Что такое жизнь? Зачем жить? Живи, ответят тебе, пока не умрешь. Легко сказать! Так вот в юности влюбиться, потом выйти замуж, народить детей, а к старости готовить обеды, окутывая себя беспросветным ворчанием, – и это жизнь? А разве такой хочется жизни? Хочется стать великой, необыкновенной. Мечты, мечты! Мечты – это то самое, что дает мне возможность хоть иногда бывать счастливой. О, как я люблю писать. Вот написала и успокоилась, как будто чья-то рука сложила в определенный порядок все в моей душе, так что не осталось ни одной частички, которая бы тревожила меня.
<13 октября 1932>
Первый урок была биология. Мы пришли в кабинет, когда уже прозвенел звонок и учительница была в классе. Алька [5], подойдя ко мне, дал небольшой клочок бумаги и проговорил, смеясь: «Прочти объявление», – и сел на место. Я развернула и прочла следующую фразу: «Пятая группа сошла с ума потому, что шимпанзе втюрился в Луговскую». Как же не смеяться? Я оглянулась на мальчишек, Левка, разевая и без того большой рот, кричал: «Ну что, Луга?» – «Ничего, хорошее дело». Урок прошел весело и оживленно. Второй урок был физкультура, но учитель не пришел. Ребята вели себя не особенно хорошо, и скоро в класс пришла учительница из соседнего класса, по виду рабочая выдвиженка. Задав нам составить рассказ из слов: «империалисты, капитализм, оппортунисты, энтузиасты, ударники, новое общество», – она ушла, но в течение урока навещала нас. А после уроков, попрощавшись с Зиной[6], я, Ира и Ксюша пошли к другому переулку, свернули в него и, примостившись на низком заборе, стали ждать Ю. И.[7] и Левку. На улице было особенно темно и тепло, кругом было пустынно. Мы и раньше нередко ожидали их, но подходить так близко к улице, по которой они должны были проходить, мы еще не решались.
<14 октября 1932>
В школу я шла одна, так как опоздала и девочки уже ушли, но я не особенно жалела об этом. На первом уроке был русский, и учительница вызвала Левку. Он вышел к доске со спокойным видом, взял мел и остановился в выжидательной позе (его изящная фигура как-то невольно напоминала фигурку Ю. И.). По его ответам видно было, что он совсем не занимался, и весь класс хором подсказывал ему, а я многозначительно спросила Иру: «Ты знаешь, почему ему все подсказывают?»

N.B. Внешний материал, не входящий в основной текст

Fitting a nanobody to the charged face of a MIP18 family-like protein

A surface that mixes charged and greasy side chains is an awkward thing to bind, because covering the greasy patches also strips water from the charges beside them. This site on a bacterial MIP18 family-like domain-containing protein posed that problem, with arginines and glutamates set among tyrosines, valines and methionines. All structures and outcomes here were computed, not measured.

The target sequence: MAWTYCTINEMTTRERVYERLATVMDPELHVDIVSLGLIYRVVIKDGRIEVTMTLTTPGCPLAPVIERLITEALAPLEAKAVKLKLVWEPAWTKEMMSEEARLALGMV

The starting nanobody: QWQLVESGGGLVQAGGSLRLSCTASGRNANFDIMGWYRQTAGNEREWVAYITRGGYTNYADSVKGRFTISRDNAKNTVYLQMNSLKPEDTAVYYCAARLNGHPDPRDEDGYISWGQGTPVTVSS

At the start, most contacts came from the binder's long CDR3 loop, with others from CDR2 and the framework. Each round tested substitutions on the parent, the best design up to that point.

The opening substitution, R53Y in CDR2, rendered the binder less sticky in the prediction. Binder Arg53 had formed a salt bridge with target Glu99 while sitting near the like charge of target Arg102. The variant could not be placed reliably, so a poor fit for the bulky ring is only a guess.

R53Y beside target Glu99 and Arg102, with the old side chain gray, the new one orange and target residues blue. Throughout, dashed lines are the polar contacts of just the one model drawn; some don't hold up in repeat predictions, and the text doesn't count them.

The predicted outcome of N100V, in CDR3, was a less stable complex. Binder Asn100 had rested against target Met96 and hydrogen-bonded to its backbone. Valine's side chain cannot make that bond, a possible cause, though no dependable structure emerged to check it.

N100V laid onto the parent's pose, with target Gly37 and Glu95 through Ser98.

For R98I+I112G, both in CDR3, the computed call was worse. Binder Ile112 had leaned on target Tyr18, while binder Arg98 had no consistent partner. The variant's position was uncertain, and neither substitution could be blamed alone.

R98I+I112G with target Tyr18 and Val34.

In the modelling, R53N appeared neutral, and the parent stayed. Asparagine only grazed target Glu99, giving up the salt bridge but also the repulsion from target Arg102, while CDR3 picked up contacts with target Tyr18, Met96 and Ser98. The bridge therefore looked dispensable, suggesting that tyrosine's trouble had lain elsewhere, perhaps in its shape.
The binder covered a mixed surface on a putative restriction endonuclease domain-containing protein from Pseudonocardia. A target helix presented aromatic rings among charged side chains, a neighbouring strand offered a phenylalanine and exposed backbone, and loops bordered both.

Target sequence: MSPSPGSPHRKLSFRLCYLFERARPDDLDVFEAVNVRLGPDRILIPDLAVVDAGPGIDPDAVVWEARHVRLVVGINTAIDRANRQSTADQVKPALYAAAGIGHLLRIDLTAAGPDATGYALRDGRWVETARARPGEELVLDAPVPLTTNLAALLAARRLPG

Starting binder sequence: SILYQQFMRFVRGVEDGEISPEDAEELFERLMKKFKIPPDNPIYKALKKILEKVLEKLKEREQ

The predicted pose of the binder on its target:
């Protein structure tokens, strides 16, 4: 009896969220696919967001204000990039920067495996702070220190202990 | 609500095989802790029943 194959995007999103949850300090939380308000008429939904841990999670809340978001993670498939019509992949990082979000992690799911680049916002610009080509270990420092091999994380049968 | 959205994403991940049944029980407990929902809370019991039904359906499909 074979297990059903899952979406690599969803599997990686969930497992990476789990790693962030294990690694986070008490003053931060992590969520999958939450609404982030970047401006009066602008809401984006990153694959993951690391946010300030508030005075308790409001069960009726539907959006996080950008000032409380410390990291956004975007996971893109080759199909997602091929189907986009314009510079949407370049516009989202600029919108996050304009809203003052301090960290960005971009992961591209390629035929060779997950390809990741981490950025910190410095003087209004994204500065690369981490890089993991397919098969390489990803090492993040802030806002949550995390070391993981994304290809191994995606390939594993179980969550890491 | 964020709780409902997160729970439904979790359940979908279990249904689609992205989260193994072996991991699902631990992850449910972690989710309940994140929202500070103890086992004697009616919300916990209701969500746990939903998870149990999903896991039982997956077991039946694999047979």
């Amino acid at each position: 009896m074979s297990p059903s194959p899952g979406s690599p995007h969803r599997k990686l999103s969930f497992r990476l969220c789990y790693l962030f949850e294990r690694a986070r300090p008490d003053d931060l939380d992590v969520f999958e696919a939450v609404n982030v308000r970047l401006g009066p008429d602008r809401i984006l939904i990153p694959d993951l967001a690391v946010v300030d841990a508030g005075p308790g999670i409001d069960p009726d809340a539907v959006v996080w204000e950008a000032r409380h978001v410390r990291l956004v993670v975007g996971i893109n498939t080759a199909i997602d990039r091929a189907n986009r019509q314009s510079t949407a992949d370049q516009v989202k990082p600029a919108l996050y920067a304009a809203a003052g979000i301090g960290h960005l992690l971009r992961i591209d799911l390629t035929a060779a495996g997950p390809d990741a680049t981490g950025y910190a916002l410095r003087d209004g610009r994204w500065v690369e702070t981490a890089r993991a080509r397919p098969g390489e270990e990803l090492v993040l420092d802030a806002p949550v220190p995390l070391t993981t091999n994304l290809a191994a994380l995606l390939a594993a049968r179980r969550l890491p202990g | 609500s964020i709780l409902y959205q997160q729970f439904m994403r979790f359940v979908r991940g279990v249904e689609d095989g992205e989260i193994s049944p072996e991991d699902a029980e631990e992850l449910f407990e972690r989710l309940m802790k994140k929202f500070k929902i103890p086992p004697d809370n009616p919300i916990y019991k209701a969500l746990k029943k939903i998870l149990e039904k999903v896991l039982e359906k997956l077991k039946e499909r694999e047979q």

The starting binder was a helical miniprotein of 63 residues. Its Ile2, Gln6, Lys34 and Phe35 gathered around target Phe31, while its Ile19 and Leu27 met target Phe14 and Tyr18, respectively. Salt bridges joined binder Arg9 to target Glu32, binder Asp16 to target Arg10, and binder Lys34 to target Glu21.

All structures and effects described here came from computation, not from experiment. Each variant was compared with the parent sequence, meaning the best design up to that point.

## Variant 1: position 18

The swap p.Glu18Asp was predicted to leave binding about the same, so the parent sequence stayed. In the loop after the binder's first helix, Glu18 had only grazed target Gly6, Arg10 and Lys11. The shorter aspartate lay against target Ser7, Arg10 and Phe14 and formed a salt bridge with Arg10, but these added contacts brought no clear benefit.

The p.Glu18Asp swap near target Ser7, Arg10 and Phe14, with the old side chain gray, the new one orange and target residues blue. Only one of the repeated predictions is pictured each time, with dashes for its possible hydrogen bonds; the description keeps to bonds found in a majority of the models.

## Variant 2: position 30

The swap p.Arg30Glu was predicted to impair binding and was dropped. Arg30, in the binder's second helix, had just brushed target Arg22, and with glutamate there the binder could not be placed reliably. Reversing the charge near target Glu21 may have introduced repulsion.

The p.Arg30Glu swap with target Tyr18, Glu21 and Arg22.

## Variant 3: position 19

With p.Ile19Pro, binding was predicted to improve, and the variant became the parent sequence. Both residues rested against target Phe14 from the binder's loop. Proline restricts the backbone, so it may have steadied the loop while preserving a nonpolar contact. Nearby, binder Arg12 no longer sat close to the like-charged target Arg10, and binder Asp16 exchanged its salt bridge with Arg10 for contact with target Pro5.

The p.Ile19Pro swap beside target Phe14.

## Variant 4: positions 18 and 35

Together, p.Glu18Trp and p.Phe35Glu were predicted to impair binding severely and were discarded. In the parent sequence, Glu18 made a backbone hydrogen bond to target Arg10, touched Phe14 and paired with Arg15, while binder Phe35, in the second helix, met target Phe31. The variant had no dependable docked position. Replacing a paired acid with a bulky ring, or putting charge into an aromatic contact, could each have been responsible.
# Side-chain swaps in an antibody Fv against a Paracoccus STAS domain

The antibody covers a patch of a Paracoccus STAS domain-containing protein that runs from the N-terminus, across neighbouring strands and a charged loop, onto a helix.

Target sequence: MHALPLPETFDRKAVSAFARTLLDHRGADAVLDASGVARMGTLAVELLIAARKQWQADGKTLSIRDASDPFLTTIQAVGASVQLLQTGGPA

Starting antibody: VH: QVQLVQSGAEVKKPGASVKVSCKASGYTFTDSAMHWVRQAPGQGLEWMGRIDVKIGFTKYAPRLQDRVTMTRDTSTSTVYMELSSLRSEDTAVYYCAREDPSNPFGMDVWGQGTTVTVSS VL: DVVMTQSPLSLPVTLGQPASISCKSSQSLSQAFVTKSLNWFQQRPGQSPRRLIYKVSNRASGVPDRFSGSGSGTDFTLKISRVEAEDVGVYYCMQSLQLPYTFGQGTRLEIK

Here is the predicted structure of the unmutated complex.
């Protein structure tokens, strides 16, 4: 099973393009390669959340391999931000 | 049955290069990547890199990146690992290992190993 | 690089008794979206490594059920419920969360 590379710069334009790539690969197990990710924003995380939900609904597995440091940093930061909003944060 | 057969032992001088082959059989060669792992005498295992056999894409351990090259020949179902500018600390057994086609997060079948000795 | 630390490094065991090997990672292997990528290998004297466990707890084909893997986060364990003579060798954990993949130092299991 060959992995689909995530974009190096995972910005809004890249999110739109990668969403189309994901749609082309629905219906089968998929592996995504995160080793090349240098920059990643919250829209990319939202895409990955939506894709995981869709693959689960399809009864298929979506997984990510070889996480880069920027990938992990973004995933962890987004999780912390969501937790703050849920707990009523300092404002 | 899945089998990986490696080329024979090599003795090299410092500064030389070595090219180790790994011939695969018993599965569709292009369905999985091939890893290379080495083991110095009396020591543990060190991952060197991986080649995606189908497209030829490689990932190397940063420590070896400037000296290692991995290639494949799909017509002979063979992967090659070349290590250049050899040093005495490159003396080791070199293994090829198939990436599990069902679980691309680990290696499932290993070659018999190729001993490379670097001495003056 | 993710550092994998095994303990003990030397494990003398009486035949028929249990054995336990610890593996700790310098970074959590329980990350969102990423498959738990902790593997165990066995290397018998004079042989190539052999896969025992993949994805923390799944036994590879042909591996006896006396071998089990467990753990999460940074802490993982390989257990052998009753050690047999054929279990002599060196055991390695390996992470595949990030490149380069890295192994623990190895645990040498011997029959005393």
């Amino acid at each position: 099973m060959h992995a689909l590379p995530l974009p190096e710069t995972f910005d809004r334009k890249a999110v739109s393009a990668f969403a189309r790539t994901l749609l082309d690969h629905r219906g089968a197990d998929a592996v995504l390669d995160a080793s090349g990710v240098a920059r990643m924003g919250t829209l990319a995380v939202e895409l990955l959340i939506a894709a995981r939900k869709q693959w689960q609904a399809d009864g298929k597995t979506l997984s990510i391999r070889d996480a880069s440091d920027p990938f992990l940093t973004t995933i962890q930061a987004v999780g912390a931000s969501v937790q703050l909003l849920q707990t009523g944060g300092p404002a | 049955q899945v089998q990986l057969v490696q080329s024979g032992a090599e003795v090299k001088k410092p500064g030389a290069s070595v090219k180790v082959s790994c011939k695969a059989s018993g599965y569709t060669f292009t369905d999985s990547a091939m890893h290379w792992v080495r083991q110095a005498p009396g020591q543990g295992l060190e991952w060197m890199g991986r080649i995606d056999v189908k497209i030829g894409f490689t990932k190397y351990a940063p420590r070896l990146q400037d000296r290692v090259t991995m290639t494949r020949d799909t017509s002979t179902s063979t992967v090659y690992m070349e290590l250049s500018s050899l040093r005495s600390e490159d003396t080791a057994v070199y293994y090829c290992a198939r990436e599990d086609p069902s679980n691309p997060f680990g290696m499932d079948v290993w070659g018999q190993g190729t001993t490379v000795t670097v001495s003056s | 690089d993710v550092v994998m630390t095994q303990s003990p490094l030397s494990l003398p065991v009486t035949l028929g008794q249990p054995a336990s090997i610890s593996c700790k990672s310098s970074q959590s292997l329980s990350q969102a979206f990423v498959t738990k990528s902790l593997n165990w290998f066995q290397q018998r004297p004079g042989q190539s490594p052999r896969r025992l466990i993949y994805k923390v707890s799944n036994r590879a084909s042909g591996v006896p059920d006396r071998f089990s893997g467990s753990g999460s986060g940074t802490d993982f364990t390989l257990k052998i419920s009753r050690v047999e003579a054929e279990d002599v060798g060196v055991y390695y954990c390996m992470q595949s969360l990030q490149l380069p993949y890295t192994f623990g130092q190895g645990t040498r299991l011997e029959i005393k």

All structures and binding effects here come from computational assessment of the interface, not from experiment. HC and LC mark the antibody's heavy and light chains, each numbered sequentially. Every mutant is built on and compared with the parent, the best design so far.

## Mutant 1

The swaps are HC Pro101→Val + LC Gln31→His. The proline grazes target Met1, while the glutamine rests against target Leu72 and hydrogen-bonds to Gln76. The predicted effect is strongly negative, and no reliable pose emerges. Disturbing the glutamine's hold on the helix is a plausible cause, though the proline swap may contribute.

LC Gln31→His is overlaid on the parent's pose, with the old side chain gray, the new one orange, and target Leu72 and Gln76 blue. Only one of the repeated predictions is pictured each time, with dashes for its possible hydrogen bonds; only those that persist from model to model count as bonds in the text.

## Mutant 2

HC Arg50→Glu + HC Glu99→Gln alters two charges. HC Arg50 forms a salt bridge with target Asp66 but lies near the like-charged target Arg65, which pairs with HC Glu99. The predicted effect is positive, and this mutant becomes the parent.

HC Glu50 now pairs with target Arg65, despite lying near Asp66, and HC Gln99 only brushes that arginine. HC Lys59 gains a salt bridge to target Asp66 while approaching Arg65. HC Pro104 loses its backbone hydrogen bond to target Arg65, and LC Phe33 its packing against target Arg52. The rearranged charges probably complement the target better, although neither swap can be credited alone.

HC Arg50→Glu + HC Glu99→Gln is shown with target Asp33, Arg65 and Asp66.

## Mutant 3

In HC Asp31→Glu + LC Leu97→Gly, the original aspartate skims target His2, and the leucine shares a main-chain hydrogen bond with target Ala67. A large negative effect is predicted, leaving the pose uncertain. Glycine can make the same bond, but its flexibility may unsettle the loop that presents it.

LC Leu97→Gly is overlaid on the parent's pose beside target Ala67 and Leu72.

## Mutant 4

На немецком Левка так разбаловался, что учительница вынуждена была пересадить его на другое место, но и там он не успокоился и стал перебрасываться фуражкой с ребятами, причем раза два кинул ее на нашу парту. На следующем уроке по труду творилось что-то невообразимое. Учитель собрал всех у одного станка, чтобы объяснить его строение, но сам за чем-то вышел из мастерской. Ребята начали подставлять друг другу ножки, и нужно было видеть всю комичность их маневров.
Левка вскочил на стол и хохотал от всей души, смотря, как Стаська немилосердно кривлялся и беспрестанно падал на скользкий каменный пол. Кстати о Стаське, что-то особенное подмечаю я в отношении его ко мне и на уроках, взглянув на него, почти каждый раз встречаюсь с ним глазами. Увы, как редко я вижу голубые глаза, так часто вижу карие, смотрящие на меня! Это вызывает у меня одновременно приятное и неприятное чувство, как будто кто-то слегка щекочет. По дороге домой я заметила, смеясь: «А ведь это чертовски глупо». – «Чем глупо?» – спросила Ира. «Да всем, вся эта история с Левкой». – «Ничуть не глупо! Я не понимаю, объясни». После долгого разговора с ней каждый из нас, конечно, остался при своем мнении.